While you were sleeping: Dollar slips against Euro
While you were sleeping: Dollar slips beyond US$1.50 per Euro
Oct. 22 (BusinessWire) – The U.S.
dollar sank beyond US$1.50 per euro for the first time in 14
months amid optimism the global economy is picking up pace
and speculation the Federal Reserve may lag other central
banks in raising interest rates.
The dollar weakened to
US$1.5039 per euro, the least since August last year, from
US$1.4945 yesterday. The greenback gained to 91 yen from
90.78. The euro traded at 136.87 yen from 135.66.

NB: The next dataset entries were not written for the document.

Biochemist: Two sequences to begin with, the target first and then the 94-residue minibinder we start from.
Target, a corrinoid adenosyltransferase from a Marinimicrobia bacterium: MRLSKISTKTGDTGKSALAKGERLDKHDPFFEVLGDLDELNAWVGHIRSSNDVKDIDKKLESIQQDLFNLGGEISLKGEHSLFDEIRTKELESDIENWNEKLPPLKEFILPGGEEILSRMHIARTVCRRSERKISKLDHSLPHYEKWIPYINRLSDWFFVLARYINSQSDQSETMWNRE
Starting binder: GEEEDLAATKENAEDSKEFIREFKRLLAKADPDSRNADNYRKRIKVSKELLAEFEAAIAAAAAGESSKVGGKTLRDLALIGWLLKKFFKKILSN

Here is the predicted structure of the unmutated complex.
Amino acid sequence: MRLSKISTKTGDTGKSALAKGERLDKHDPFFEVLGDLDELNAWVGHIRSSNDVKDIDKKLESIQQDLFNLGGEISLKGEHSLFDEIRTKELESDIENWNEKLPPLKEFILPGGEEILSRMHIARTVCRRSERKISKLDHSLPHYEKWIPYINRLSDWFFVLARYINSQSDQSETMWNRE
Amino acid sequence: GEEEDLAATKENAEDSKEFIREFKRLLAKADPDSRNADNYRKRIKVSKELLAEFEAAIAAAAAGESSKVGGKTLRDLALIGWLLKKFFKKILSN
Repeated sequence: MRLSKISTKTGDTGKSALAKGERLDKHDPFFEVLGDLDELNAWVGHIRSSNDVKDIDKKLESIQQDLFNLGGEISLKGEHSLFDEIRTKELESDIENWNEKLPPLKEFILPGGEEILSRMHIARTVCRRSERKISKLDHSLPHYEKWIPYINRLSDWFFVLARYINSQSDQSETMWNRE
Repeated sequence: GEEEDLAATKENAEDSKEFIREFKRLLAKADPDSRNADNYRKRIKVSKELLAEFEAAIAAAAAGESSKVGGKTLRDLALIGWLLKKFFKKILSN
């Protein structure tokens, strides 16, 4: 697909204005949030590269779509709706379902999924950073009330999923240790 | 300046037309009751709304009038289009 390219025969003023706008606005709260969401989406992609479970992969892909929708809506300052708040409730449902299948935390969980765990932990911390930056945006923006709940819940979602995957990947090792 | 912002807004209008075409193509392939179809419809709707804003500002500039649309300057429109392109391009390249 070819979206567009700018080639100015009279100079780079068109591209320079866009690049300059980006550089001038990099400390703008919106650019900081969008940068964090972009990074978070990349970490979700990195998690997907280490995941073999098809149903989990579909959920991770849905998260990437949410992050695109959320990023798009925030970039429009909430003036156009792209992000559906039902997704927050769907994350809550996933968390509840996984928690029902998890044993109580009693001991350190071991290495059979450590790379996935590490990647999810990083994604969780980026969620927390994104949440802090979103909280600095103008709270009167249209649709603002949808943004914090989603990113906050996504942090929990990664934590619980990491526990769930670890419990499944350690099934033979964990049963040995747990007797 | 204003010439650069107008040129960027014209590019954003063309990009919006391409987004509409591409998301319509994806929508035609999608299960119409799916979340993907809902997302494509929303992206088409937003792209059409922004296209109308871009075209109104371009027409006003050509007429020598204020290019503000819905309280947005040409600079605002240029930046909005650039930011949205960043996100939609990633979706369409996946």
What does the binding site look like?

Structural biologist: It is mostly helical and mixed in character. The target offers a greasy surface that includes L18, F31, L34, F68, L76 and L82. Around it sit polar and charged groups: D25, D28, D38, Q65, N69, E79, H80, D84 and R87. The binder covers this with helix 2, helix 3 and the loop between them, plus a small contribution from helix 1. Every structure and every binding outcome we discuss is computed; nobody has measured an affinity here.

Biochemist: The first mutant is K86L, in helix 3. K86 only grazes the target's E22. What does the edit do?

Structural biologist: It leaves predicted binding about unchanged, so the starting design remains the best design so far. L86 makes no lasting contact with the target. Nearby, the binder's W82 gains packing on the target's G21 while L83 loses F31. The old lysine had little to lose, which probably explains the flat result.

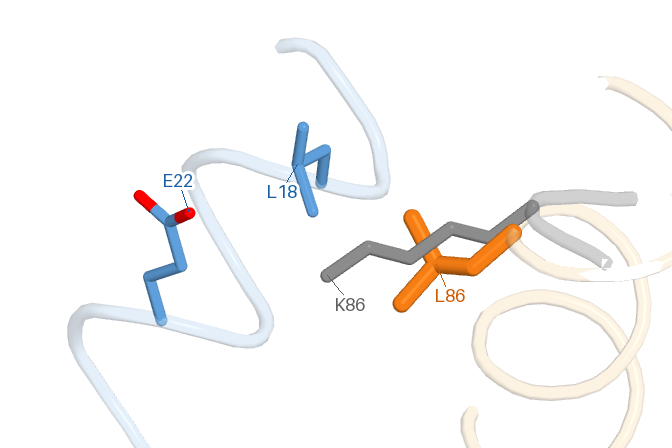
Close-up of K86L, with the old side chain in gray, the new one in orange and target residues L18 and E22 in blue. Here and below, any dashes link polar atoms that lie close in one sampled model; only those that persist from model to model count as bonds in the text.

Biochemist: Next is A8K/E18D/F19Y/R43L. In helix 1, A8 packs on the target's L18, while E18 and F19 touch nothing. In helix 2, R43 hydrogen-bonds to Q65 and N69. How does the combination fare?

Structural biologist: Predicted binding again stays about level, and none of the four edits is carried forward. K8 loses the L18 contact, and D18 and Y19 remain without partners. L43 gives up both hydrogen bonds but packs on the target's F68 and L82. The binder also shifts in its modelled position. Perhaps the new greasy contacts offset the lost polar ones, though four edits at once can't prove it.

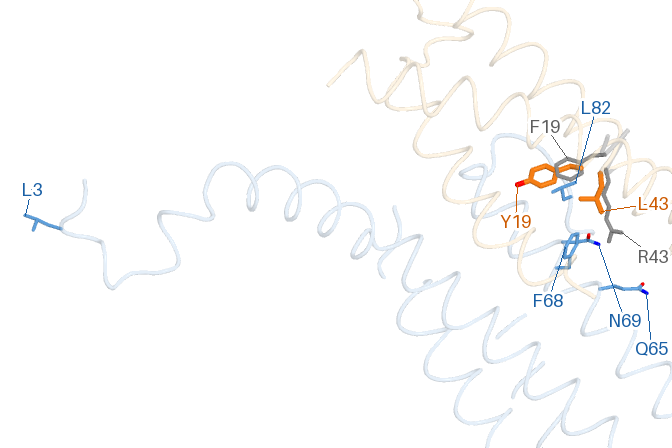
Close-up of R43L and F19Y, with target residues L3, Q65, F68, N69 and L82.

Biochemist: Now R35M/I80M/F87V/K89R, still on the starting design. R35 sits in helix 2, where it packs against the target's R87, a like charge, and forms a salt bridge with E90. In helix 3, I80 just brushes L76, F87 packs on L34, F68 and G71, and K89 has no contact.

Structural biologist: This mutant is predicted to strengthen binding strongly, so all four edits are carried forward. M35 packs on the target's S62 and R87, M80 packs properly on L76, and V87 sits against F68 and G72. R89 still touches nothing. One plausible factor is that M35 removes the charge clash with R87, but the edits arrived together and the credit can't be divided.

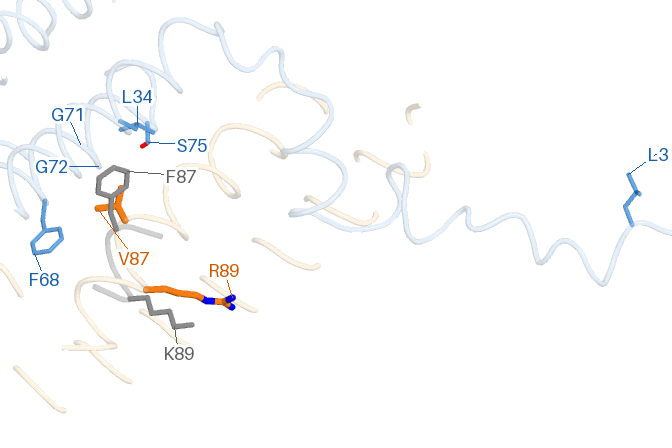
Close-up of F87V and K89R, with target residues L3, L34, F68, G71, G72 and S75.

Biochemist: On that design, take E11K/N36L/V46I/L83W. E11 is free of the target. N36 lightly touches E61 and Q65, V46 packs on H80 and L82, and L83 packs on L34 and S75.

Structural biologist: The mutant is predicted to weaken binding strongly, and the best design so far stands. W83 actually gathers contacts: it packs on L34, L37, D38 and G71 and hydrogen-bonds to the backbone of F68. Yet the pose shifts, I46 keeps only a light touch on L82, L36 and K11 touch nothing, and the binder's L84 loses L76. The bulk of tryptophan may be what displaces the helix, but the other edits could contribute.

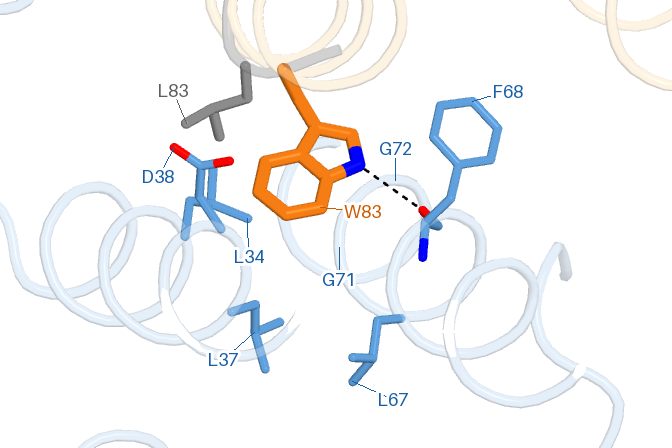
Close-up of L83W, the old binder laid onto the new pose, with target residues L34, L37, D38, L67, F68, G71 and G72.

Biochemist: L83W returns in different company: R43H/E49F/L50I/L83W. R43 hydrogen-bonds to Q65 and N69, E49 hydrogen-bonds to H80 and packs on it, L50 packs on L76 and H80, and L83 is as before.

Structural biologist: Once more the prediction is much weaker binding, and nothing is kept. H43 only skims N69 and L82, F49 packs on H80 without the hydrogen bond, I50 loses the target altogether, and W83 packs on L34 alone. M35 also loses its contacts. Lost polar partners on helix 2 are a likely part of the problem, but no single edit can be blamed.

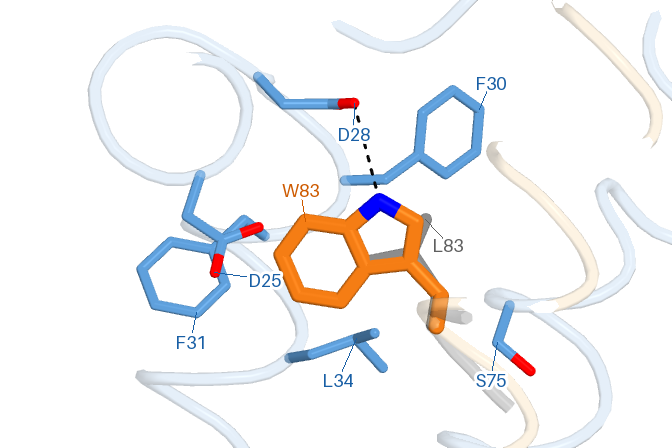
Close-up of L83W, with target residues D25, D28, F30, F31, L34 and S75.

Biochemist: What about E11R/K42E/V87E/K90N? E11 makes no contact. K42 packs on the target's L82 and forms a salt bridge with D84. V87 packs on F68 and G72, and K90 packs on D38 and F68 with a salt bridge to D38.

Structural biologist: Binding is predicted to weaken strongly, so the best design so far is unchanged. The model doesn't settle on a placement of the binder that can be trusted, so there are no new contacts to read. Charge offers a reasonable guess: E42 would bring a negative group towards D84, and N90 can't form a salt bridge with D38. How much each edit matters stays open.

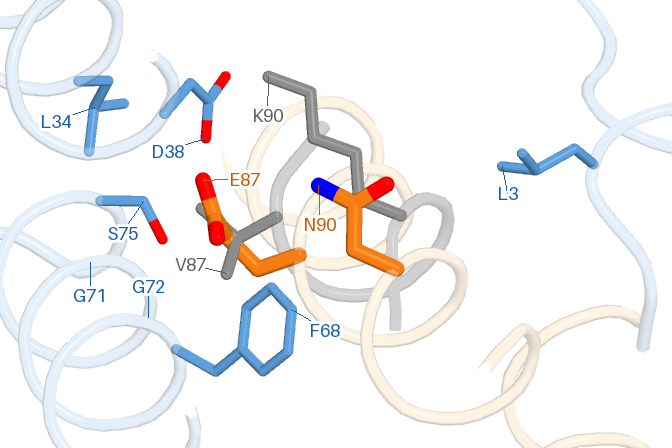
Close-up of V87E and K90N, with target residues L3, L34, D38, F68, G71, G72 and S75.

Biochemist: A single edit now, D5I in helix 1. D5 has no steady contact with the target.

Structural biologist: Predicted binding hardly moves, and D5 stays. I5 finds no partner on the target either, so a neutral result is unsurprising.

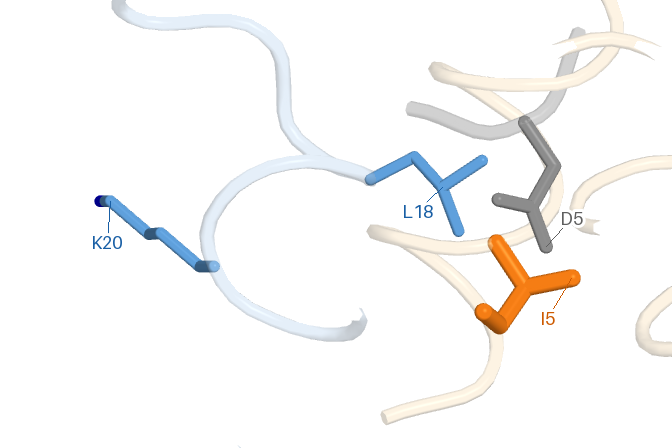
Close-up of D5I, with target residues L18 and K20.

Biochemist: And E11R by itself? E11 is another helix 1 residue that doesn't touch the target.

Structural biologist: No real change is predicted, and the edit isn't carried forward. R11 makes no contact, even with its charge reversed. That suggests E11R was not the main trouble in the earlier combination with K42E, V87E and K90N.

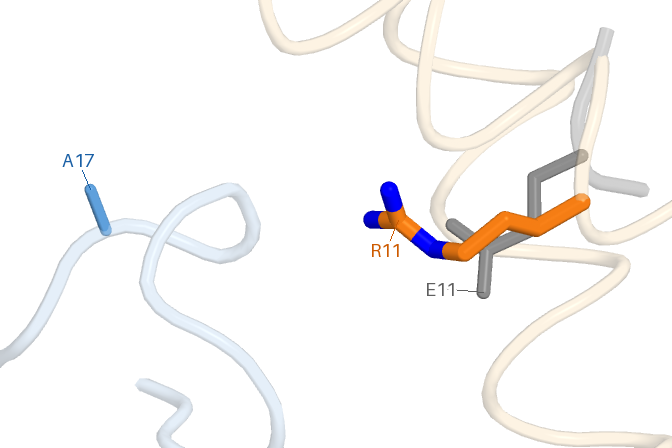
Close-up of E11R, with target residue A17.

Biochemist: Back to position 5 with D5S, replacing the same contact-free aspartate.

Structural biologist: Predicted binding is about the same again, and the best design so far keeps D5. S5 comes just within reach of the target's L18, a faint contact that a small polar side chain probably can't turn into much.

The Dollar Index, which measures the greenback against a basket of six major currencies, fell 0.8% to 74.98. The Federal Reserve’s Beige Book survey reported most regions of the U.S. had stabilised or improved modestly, with signs of pick-up from the housing market and manufacturing.
Commercial real estate was one of the weakest sectors, the report said. "Reports from the 12 Federal Reserve districts indicated either stabilization or modest improvements in many sectors since the last report, albeit often from depressed levels," the Fed said.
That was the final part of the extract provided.